The Phase 1B clinical trial follows the ongoing Phase 1A trial, which began in 2021 and is expected to be completed in the fourth quarter of 2023. The Phase 1A study includes patients who have completed treatment for triple-negative early-stage breast cancer within the past three years and are currently tumor-free but at high risk of recurrence.
“Triple-negative breast cancer is the form of the disease for which we have the least effective treatments,” said J. Thomas Budd of the Cleveland Clinic’s Taussig Cancer Institute and principal investigator. In the long term, we hope this could become a true preventive vaccine. that could be administered to people without cancer to prevent them from developing this highly aggressive disease.”

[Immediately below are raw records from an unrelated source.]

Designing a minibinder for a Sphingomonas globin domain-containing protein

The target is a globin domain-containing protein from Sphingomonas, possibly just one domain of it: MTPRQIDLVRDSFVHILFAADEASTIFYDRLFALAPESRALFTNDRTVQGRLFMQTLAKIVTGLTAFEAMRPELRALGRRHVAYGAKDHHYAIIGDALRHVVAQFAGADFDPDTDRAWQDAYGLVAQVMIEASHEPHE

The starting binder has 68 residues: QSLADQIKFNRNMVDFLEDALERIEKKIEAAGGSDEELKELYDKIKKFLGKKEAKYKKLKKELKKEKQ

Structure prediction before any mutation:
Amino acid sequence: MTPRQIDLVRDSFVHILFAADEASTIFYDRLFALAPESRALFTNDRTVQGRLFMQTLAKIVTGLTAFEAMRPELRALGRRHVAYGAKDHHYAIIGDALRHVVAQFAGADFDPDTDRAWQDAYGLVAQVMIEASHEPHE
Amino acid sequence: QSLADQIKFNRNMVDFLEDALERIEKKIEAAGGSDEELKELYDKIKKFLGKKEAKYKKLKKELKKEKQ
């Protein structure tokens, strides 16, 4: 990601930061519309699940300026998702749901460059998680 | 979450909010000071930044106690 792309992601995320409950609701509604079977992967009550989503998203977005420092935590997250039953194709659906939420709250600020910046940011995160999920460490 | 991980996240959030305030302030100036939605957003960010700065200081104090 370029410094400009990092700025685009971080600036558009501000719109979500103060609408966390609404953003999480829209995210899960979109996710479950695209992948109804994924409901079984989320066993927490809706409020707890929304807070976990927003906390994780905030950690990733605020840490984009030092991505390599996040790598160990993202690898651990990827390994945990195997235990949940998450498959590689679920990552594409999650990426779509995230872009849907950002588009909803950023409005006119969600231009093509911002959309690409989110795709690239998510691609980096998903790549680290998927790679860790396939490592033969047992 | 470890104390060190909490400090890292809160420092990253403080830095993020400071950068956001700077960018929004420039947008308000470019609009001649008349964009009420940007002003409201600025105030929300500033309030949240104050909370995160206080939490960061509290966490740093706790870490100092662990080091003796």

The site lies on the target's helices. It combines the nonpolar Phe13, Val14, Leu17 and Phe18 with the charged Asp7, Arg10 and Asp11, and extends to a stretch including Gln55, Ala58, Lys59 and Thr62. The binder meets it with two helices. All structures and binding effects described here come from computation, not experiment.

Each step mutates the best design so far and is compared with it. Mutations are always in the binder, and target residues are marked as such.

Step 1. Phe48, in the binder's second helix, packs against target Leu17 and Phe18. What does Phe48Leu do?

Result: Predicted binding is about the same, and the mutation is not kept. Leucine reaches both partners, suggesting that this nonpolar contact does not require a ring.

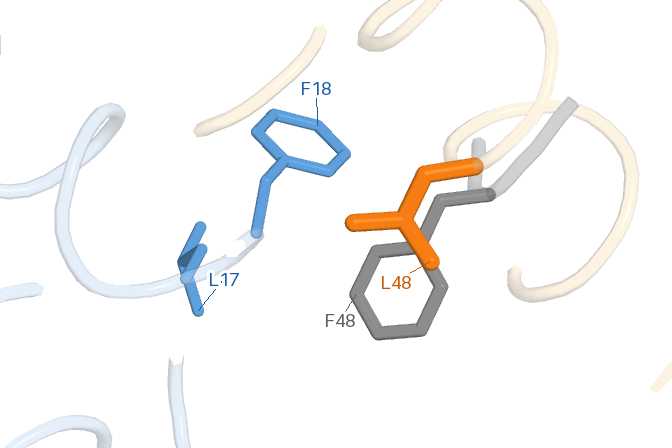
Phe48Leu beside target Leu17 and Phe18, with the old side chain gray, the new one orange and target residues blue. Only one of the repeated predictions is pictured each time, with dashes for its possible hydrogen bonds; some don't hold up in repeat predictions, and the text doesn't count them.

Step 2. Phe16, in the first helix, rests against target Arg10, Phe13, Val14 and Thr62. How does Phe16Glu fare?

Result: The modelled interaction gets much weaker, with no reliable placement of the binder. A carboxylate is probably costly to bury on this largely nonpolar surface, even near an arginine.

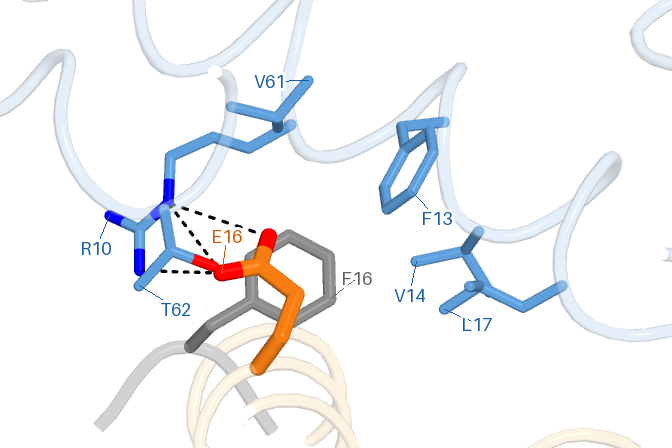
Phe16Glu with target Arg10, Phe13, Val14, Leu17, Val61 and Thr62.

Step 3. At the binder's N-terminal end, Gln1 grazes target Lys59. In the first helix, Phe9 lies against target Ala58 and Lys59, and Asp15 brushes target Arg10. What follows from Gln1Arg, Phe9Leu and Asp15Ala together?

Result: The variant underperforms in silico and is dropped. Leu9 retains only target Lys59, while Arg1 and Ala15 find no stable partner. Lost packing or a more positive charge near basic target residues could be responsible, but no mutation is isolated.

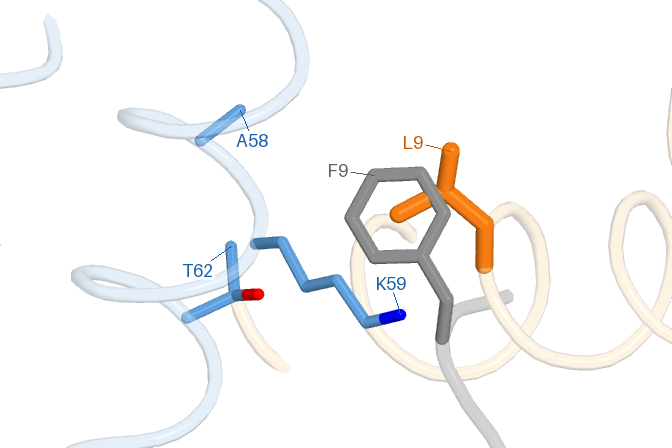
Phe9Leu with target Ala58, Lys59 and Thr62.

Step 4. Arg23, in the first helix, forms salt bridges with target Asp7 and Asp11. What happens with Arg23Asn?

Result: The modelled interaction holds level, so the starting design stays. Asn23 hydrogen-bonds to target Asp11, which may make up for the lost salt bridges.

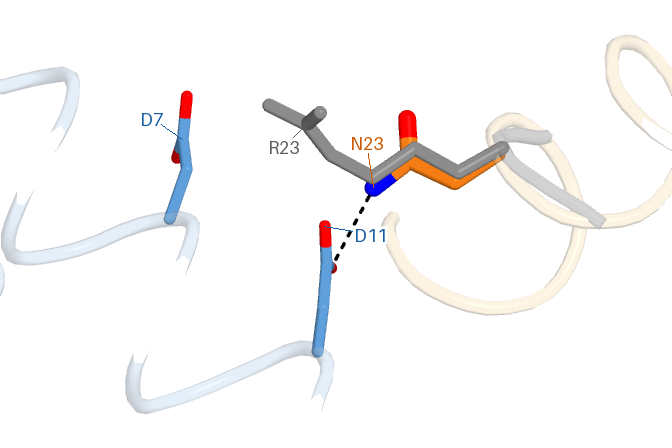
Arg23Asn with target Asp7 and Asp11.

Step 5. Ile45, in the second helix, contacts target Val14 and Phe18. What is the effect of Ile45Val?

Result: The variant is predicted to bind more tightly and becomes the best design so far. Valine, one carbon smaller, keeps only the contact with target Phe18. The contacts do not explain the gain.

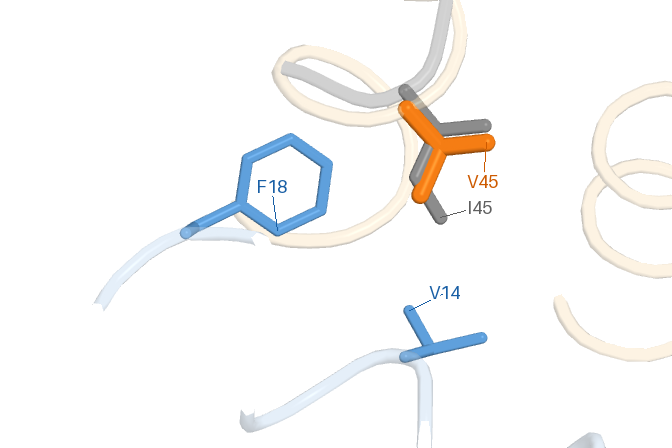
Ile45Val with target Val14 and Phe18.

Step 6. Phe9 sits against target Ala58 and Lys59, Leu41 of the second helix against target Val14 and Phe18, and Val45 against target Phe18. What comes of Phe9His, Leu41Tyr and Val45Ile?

Budd said there is a great need for improved treatments for triple-negative breast cancer, which lacks the biological characteristics that would normally respond to hormone or targeted therapy. Although it accounts for only 12% to 15% of all breast cancers, triple negative breast cancer accounts for a disproportionately higher percentage of deaths. It is twice as common in black women, and about 70 to 80% of breast tumors that occur in women with mutations in the BRCA1 gene.